[Data extracted from a collection]
.....
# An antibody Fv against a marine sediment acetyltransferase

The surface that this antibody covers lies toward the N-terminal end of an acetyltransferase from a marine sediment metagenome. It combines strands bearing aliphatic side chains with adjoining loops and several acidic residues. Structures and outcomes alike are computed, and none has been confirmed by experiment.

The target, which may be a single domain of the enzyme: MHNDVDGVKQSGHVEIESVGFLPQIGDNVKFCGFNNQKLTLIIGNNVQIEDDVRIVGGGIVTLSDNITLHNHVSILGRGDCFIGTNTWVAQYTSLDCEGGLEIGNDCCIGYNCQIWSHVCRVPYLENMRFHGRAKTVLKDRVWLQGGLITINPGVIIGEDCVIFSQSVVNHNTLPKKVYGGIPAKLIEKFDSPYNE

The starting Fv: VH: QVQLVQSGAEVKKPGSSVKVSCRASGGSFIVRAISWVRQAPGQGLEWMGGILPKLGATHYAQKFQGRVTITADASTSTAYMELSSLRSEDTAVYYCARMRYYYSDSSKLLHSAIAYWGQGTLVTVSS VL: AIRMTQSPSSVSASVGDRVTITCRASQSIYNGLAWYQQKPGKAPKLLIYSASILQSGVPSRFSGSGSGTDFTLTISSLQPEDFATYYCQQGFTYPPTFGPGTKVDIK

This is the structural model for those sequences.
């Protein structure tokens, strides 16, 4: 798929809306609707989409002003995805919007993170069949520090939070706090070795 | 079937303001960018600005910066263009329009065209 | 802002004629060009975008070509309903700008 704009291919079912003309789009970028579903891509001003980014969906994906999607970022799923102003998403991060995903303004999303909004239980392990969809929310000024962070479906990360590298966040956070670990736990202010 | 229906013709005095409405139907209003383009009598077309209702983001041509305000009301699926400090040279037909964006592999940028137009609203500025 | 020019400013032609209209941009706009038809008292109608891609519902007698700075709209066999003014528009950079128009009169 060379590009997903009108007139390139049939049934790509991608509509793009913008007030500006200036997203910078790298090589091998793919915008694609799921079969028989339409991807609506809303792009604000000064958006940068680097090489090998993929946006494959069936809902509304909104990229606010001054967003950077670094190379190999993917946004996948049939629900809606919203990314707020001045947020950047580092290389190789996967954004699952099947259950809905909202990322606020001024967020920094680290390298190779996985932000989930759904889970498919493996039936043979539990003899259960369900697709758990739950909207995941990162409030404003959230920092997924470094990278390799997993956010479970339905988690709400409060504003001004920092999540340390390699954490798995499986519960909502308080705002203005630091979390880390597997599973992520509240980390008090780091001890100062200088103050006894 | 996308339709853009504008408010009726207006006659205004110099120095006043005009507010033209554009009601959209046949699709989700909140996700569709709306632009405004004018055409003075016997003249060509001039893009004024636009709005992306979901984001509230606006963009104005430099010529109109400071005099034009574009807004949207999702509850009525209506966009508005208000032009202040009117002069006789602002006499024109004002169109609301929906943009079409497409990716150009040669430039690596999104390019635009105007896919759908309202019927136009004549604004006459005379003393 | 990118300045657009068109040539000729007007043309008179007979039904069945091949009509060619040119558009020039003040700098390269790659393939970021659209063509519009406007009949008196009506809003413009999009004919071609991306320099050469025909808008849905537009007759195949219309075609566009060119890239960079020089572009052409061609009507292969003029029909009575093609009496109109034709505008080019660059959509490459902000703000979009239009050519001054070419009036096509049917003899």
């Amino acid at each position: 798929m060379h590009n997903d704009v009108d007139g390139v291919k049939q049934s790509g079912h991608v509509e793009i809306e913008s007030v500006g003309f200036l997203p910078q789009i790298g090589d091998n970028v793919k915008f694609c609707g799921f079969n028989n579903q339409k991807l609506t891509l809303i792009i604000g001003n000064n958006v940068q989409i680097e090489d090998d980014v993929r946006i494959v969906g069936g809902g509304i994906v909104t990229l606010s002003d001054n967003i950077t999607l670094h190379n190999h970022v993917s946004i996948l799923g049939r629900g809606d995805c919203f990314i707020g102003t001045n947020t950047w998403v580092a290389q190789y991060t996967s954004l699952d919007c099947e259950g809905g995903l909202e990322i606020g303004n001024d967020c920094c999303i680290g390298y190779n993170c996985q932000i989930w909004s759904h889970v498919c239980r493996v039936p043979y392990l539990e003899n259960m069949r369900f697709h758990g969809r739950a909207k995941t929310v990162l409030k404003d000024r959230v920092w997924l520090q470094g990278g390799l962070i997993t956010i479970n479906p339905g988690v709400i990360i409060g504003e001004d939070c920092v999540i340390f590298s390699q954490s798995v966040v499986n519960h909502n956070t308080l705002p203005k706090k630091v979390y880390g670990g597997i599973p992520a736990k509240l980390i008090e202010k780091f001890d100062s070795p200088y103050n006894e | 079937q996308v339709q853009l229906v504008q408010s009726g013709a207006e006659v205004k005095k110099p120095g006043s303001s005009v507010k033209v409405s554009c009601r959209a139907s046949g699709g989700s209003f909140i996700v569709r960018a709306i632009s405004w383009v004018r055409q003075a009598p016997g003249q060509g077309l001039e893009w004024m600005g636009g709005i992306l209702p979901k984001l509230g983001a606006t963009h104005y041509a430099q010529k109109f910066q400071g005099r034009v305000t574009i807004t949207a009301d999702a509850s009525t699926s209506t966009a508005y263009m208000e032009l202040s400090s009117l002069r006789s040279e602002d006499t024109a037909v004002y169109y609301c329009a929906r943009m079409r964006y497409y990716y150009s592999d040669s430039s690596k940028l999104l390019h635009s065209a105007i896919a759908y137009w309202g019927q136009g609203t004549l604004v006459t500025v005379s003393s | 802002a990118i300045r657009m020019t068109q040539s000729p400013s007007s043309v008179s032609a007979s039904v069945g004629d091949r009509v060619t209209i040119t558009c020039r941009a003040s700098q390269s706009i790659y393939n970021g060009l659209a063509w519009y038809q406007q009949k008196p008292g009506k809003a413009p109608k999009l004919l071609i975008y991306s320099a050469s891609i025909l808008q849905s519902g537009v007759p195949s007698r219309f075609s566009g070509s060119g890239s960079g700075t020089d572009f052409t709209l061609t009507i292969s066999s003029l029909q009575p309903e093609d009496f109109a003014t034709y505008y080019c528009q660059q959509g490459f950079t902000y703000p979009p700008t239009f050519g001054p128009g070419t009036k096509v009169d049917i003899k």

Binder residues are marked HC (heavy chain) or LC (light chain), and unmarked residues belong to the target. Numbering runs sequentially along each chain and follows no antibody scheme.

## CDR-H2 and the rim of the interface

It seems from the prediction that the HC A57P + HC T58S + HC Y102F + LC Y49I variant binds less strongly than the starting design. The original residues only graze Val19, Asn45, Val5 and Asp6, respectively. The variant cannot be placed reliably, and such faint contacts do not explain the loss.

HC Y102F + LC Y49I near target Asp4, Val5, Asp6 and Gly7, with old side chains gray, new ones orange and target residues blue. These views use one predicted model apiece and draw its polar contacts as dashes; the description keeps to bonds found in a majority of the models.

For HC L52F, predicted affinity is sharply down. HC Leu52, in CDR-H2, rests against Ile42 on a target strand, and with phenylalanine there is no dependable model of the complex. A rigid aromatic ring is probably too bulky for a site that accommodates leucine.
.....
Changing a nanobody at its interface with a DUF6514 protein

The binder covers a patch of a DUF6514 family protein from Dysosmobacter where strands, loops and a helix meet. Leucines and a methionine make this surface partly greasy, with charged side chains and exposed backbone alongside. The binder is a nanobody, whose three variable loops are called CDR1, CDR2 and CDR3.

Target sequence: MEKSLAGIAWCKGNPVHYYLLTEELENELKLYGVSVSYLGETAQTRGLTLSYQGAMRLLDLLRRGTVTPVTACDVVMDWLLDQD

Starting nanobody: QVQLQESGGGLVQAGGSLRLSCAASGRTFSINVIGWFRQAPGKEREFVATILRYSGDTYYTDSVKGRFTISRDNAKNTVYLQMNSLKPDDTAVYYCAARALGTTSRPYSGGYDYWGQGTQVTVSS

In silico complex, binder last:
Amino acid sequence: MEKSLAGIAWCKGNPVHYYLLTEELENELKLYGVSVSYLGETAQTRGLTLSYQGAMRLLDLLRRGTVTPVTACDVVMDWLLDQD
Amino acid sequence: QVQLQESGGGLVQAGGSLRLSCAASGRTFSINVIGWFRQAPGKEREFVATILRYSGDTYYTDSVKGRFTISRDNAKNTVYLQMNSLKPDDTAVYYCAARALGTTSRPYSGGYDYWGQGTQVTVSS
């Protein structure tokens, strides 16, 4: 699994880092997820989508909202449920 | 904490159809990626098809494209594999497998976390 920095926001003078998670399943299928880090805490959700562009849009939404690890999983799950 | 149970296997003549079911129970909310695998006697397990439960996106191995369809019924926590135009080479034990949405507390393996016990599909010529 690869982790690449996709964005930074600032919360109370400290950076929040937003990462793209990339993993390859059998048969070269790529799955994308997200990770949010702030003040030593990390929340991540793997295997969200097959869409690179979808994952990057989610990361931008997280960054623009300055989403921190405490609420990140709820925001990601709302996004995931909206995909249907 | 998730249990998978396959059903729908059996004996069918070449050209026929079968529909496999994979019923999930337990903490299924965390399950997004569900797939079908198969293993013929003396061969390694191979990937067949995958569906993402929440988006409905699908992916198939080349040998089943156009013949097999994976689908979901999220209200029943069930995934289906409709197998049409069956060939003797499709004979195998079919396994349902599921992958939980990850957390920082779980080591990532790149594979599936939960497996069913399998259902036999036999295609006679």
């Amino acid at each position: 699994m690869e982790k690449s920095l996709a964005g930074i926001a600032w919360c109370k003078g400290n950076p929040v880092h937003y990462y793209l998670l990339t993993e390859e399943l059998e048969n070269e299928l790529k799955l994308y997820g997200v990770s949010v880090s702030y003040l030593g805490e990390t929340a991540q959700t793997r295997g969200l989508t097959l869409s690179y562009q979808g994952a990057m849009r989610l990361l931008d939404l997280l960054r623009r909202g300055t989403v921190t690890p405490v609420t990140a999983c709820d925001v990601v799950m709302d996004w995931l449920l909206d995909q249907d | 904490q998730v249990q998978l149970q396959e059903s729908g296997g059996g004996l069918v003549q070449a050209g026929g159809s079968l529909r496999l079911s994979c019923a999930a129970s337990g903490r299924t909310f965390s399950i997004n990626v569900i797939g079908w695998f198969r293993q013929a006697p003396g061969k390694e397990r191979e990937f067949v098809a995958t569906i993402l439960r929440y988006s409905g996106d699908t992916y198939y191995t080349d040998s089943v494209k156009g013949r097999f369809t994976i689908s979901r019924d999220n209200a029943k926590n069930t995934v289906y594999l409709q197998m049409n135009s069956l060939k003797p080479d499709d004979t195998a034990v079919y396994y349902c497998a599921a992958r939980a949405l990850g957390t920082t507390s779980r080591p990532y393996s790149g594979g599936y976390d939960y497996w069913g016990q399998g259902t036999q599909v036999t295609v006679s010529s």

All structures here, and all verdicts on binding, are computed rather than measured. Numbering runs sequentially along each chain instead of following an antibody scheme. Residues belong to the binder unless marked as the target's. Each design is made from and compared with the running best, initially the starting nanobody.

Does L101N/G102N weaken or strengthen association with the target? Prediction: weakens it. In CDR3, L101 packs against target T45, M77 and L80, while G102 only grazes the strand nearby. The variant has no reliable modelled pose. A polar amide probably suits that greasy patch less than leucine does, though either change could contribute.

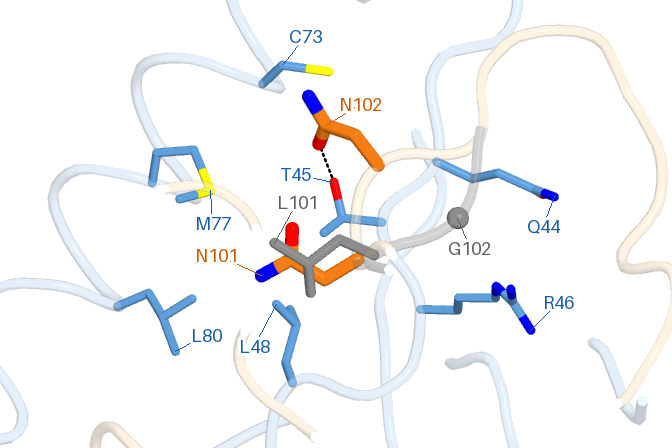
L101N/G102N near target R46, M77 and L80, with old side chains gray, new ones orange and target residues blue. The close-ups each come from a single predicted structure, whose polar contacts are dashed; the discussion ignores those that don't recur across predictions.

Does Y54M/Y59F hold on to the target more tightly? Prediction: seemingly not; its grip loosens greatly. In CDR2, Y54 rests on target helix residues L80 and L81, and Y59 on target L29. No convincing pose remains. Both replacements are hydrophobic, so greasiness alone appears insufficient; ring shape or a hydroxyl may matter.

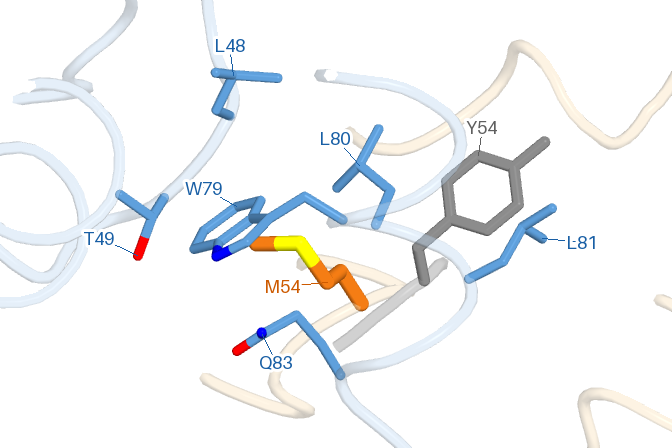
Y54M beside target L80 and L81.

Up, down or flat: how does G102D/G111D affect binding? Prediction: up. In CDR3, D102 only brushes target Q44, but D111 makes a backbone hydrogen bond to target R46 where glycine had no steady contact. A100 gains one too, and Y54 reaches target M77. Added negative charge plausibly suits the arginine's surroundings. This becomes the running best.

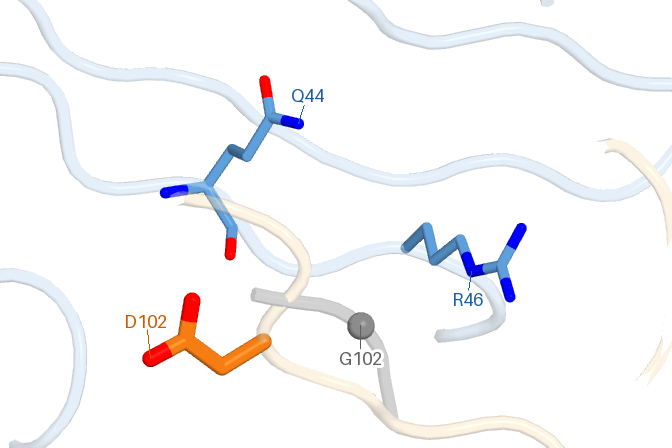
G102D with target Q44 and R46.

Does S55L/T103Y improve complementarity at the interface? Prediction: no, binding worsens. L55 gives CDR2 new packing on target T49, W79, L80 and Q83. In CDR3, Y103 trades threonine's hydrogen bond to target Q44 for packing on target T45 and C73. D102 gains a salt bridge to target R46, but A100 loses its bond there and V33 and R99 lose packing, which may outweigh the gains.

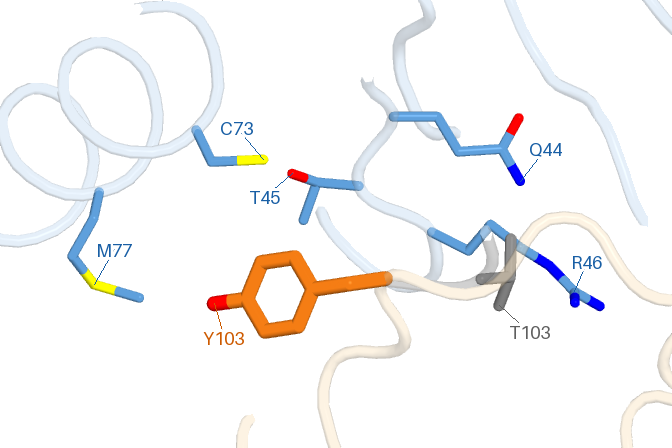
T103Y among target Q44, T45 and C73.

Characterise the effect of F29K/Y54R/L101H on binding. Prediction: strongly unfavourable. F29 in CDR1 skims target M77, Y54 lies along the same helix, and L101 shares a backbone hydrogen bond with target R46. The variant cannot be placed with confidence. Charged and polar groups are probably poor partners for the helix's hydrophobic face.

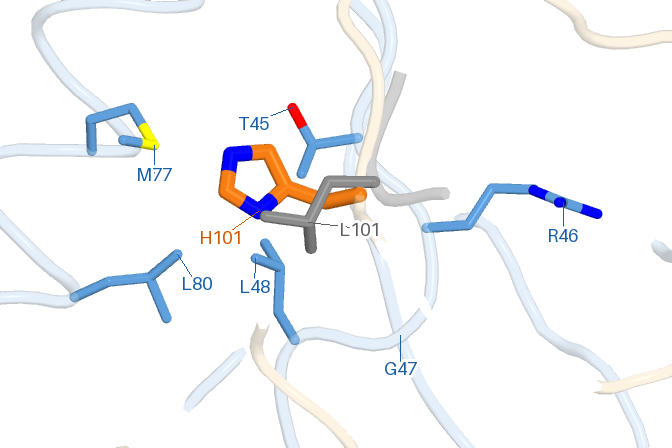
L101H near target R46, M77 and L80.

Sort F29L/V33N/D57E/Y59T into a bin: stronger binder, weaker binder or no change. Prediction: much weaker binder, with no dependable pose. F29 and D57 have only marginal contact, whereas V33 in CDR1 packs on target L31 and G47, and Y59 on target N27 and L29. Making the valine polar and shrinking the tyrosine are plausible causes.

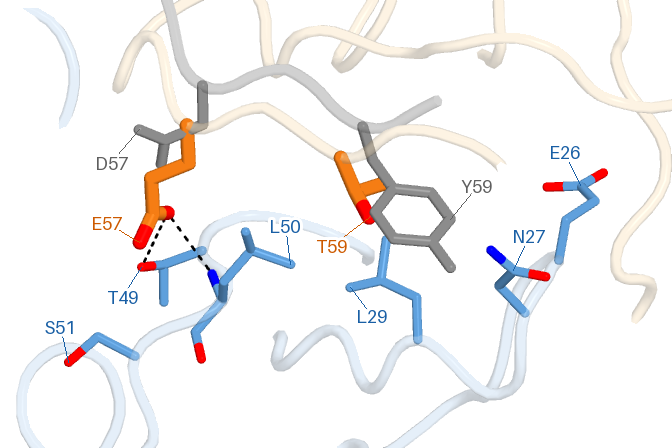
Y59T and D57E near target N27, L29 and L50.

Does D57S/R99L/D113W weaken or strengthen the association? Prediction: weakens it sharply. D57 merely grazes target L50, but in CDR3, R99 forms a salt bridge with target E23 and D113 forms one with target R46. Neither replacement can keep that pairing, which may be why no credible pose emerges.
.....
→ **About this exercise**
Above are the records; from them, give again exactly the lines from the one containing "# An antibody" to the one containing "The target, which", both lines included, and nothing more.

→ **Result below**
# An antibody Fv against a marine sediment acetyltransferase

The surface that this antibody covers lies toward the N-terminal end of an acetyltransferase from a marine sediment metagenome. It combines strands bearing aliphatic side chains with adjoining loops and several acidic residues. Structures and outcomes alike are computed, and none has been confirmed by experiment.

The target, which may be a single domain of the enzyme: MHNDVDGVKQSGHVEIESVGFLPQIGDNVKFCGFNNQKLTLIIGNNVQIEDDVRIVGGGIVTLSDNITLHNHVSILGRGDCFIGTNTWVAQYTSLDCEGGLEIGNDCCIGYNCQIWSHVCRVPYLENMRFHGRAKTVLKDRVWLQGGLITINPGVIIGEDCVIFSQSVVNHNTLPKKVYGGIPAKLIEKFDSPYNE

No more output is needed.